[Stored items]

* * *

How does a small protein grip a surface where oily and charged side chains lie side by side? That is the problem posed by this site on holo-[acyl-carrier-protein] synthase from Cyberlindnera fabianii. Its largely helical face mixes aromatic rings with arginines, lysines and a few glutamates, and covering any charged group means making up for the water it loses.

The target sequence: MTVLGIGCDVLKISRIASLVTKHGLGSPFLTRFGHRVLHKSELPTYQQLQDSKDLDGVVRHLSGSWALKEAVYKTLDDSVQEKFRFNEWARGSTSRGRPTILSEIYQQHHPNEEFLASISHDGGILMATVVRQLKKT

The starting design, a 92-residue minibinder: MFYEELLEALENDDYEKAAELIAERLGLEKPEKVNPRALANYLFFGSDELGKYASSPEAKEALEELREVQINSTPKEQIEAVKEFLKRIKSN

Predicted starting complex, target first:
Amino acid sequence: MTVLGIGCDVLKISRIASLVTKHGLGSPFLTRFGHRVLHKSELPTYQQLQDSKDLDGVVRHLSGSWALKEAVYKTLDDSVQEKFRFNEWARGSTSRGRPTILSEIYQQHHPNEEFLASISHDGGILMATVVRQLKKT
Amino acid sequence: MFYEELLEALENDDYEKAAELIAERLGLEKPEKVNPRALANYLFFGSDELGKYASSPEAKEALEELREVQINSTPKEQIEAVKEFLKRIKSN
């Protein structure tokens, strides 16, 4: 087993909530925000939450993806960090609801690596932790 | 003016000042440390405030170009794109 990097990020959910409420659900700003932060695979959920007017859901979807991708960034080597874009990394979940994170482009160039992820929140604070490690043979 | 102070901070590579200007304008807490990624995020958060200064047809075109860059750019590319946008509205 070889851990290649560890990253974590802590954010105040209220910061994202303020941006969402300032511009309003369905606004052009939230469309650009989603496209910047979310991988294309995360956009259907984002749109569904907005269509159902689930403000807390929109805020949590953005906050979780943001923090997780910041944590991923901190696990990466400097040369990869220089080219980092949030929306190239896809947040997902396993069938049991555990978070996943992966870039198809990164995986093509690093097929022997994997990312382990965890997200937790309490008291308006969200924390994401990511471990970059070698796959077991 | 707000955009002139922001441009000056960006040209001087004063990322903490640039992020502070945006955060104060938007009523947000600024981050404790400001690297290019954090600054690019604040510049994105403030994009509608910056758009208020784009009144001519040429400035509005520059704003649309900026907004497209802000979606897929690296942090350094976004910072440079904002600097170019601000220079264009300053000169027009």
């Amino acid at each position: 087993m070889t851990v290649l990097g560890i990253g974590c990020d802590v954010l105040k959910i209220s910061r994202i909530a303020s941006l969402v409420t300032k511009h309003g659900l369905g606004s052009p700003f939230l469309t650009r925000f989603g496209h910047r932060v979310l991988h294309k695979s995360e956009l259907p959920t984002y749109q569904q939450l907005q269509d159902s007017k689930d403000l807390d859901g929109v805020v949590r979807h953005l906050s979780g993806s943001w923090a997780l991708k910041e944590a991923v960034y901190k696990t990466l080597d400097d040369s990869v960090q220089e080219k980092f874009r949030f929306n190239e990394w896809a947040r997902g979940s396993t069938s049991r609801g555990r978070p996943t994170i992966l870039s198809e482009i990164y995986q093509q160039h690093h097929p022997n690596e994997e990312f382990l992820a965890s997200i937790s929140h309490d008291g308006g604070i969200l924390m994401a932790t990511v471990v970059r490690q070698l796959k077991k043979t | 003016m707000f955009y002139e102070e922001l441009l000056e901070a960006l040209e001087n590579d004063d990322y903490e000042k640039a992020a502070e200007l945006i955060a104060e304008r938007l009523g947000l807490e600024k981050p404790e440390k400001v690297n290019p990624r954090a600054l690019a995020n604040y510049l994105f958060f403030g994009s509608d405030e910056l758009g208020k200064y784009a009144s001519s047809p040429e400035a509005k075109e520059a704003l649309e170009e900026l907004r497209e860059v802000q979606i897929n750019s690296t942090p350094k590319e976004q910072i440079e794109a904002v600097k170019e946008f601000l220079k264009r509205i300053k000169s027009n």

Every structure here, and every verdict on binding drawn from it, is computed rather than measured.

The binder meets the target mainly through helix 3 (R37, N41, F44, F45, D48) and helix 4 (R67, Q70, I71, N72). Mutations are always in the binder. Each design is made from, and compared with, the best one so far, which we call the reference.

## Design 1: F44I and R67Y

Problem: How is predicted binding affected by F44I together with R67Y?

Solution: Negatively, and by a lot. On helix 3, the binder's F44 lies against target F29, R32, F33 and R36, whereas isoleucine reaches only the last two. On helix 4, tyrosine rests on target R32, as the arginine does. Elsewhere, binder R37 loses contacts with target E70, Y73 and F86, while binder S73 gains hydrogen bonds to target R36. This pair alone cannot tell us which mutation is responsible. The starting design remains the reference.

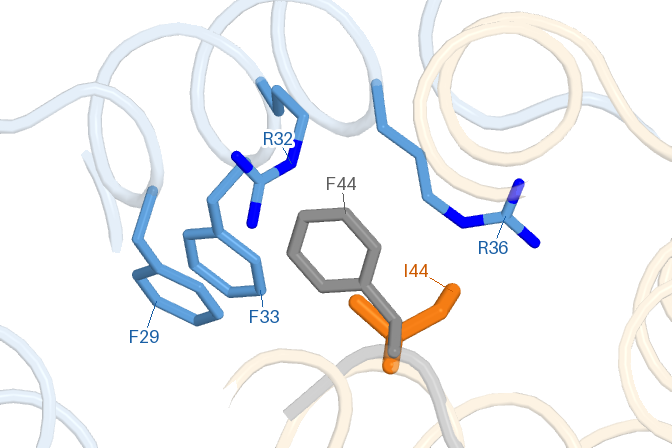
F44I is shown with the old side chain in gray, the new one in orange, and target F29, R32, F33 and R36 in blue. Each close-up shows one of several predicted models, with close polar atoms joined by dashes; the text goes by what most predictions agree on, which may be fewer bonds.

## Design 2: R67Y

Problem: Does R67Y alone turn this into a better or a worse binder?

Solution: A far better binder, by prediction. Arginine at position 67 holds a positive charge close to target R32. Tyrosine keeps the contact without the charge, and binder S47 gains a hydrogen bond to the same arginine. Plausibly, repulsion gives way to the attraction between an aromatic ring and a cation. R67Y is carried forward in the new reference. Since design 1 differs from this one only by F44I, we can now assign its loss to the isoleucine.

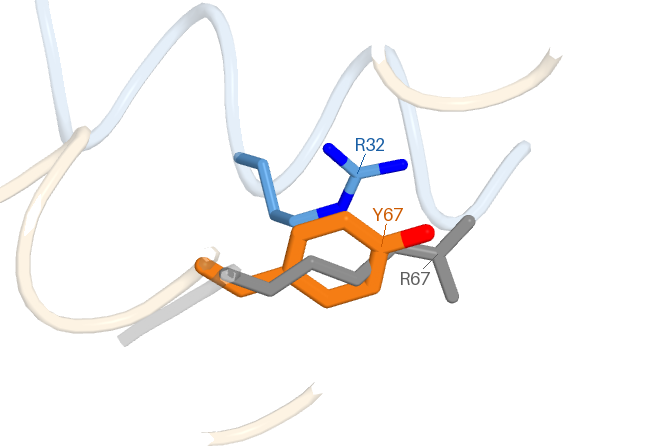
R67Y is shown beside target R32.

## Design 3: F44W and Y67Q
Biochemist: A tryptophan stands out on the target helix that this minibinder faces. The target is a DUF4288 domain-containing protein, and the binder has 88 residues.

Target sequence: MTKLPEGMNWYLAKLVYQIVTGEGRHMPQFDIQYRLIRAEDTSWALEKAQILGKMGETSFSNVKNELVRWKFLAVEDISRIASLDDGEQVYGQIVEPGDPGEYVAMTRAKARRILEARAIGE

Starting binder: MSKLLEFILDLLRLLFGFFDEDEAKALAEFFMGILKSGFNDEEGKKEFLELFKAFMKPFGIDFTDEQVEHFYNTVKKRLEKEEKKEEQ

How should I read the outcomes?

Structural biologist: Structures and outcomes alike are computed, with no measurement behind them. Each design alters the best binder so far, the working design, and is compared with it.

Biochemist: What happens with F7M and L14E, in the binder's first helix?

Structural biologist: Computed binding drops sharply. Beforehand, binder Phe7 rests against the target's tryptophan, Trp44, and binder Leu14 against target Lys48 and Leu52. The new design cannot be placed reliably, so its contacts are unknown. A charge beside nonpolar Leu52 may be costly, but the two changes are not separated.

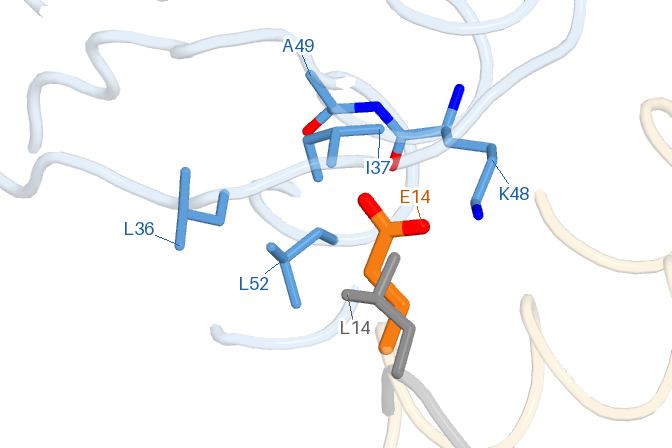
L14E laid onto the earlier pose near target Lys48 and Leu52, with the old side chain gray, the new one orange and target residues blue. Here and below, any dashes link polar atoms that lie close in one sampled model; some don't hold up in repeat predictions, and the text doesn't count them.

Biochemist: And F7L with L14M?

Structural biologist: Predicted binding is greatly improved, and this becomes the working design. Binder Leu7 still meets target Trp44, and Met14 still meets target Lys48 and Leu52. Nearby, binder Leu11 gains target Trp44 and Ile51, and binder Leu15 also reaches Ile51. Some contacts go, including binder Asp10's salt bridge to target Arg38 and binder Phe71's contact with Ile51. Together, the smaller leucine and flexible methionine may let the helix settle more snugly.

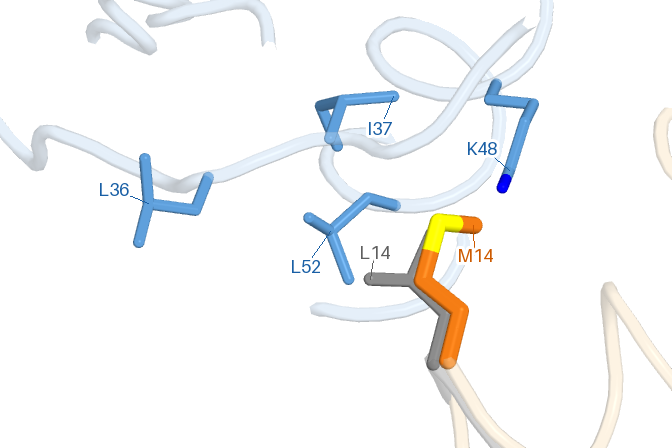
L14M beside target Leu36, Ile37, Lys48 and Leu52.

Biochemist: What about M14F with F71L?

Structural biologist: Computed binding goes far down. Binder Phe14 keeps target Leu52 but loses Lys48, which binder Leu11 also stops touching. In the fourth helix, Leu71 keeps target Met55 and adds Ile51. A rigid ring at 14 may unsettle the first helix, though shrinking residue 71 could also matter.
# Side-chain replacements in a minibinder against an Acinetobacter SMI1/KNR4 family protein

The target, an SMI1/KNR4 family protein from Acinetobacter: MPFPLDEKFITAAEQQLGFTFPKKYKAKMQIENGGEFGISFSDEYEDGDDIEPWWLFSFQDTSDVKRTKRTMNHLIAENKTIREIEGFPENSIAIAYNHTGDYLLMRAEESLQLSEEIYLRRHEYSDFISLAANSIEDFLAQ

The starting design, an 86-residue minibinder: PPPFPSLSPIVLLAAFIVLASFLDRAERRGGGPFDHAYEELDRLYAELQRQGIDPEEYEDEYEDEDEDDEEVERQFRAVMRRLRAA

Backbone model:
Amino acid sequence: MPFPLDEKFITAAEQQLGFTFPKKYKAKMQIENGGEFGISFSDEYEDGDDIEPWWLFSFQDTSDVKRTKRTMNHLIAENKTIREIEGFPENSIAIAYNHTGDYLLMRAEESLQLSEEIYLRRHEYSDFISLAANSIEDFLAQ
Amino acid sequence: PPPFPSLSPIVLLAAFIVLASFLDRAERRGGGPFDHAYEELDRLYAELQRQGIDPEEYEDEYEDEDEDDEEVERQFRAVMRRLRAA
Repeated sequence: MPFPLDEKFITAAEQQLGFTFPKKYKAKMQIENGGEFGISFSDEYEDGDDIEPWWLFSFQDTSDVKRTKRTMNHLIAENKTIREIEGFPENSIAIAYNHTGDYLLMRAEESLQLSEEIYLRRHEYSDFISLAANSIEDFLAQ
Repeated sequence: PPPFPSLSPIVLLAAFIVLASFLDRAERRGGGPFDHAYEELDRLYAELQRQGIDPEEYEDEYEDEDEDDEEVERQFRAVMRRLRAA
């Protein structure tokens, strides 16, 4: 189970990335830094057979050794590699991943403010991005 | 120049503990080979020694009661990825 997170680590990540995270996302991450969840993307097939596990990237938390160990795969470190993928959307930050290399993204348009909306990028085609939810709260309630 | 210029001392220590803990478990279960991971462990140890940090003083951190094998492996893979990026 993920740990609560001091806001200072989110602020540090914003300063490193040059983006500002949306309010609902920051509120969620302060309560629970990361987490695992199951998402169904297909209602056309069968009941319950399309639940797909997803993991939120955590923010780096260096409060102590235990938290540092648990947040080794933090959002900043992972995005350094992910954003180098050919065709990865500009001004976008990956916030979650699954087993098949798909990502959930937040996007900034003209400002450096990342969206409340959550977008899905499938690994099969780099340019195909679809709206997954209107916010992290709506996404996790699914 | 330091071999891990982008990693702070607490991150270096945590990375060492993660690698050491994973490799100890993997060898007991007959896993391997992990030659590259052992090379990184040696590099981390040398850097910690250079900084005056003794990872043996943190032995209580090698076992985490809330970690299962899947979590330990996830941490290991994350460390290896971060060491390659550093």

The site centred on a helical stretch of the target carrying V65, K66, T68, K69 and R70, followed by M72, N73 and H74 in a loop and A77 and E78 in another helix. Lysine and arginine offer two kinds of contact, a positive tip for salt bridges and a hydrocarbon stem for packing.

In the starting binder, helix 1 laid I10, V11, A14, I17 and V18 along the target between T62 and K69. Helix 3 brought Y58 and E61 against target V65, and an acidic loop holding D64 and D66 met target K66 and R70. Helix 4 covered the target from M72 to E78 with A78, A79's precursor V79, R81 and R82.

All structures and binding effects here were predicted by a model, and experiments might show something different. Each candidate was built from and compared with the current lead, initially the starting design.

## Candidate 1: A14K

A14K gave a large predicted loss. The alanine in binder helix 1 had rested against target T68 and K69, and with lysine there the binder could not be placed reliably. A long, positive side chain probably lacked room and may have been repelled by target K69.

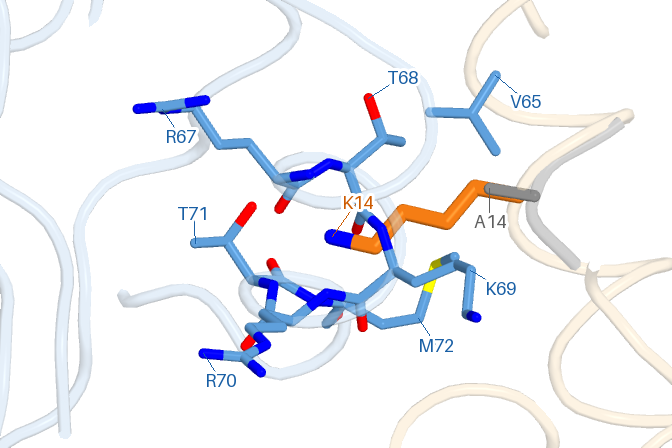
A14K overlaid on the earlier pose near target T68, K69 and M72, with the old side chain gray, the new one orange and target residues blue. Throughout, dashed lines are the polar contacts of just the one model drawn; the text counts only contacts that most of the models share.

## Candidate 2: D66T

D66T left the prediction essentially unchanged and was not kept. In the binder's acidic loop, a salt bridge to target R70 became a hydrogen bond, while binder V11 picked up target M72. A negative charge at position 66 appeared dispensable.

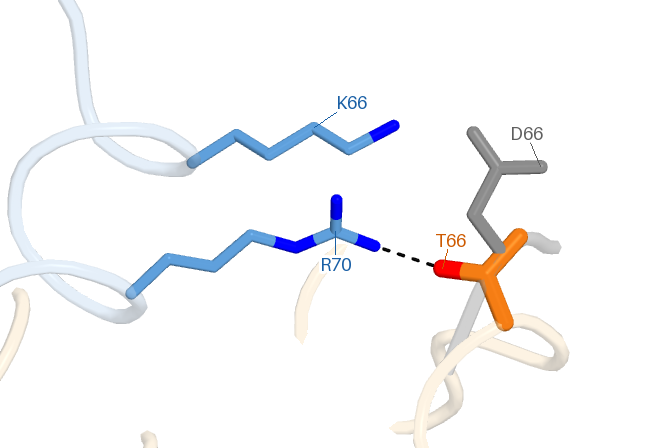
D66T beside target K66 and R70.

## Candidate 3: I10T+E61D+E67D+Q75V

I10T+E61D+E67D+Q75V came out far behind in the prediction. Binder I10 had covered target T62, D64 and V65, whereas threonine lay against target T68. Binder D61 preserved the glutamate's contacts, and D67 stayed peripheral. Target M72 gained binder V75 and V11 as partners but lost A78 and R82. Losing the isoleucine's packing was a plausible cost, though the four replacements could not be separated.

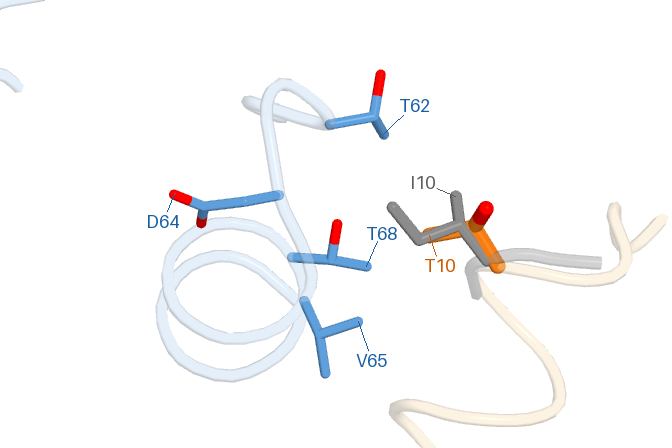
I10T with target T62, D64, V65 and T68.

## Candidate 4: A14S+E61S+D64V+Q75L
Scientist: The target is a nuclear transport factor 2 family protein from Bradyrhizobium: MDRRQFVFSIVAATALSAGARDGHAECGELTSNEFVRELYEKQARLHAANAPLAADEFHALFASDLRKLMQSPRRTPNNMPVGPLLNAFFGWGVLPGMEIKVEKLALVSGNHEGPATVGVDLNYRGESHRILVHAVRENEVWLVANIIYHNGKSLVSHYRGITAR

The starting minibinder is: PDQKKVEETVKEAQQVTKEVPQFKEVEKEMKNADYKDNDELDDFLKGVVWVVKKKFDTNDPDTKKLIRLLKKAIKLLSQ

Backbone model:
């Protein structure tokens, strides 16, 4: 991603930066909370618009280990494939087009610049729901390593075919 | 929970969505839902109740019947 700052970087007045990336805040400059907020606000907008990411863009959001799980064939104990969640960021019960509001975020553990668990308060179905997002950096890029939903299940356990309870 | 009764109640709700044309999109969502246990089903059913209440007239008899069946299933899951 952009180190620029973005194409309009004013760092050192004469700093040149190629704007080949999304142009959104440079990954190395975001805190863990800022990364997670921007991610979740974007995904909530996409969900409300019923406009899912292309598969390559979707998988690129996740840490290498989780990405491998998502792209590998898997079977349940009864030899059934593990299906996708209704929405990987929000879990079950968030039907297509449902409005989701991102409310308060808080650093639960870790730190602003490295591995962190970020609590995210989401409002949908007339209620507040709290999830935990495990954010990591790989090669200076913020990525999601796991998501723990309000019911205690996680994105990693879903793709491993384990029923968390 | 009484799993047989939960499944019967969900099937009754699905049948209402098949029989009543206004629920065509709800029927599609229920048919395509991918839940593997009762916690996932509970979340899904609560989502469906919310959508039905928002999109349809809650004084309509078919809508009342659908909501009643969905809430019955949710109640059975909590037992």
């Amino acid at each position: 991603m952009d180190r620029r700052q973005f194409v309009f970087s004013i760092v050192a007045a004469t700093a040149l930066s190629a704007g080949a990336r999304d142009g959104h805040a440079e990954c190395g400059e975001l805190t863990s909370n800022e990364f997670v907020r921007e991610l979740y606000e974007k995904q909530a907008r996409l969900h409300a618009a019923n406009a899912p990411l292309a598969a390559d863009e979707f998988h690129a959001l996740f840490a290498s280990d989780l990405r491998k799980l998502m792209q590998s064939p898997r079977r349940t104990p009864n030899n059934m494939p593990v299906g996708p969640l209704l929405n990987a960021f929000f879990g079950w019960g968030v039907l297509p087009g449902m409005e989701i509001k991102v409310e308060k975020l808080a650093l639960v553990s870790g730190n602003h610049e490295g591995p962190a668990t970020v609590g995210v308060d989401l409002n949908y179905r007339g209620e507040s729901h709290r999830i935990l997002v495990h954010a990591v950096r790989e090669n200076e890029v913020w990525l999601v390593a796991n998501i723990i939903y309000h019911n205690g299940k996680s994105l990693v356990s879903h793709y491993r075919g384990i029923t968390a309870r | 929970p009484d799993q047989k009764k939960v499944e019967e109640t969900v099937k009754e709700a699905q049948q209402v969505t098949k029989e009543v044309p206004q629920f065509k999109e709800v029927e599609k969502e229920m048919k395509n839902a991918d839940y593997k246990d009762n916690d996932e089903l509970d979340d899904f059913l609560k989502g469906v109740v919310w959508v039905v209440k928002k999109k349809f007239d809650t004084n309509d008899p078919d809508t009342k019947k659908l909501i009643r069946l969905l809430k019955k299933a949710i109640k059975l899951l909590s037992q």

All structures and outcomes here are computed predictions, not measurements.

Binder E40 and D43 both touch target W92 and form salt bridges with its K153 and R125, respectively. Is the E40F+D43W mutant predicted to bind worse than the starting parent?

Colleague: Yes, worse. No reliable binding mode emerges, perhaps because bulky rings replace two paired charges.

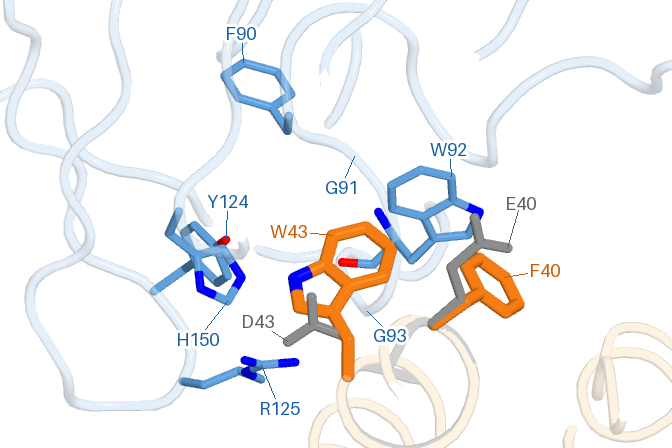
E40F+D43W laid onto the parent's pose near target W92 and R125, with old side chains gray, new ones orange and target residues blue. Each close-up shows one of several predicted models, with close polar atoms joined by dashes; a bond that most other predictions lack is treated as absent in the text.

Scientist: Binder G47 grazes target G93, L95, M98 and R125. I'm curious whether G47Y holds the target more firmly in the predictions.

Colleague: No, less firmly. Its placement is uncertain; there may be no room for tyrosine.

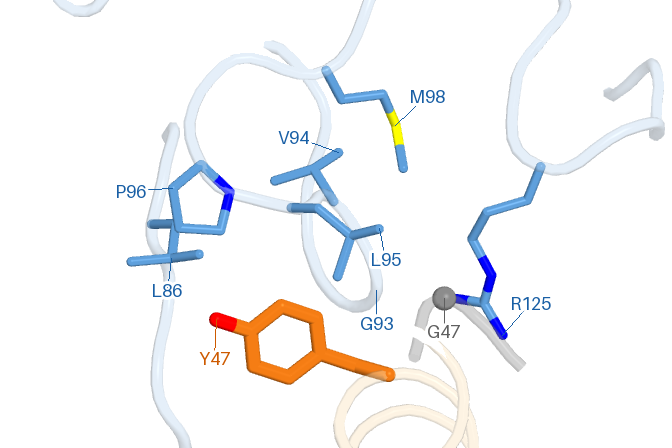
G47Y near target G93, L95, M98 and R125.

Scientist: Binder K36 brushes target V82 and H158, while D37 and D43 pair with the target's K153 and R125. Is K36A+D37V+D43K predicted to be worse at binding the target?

* * *

▶ [Exercise] Take the stretch of lines above from the one containing "Biochemist: A tryptophan" through the one containing "How should I read the outcomes?" and repeat it exactly, adding no other line.

▶ [Written answer]
Biochemist: A tryptophan stands out on the target helix that this minibinder faces. The target is a DUF4288 domain-containing protein, and the binder has 88 residues.

Target sequence: MTKLPEGMNWYLAKLVYQIVTGEGRHMPQFDIQYRLIRAEDTSWALEKAQILGKMGETSFSNVKNELVRWKFLAVEDISRIASLDDGEQVYGQIVEPGDPGEYVAMTRAKARRILEARAIGE

Starting binder: MSKLLEFILDLLRLLFGFFDEDEAKALAEFFMGILKSGFNDEEGKKEFLELFKAFMKPFGIDFTDEQVEHFYNTVKKRLEKEEKKEEQ

How should I read the outcomes?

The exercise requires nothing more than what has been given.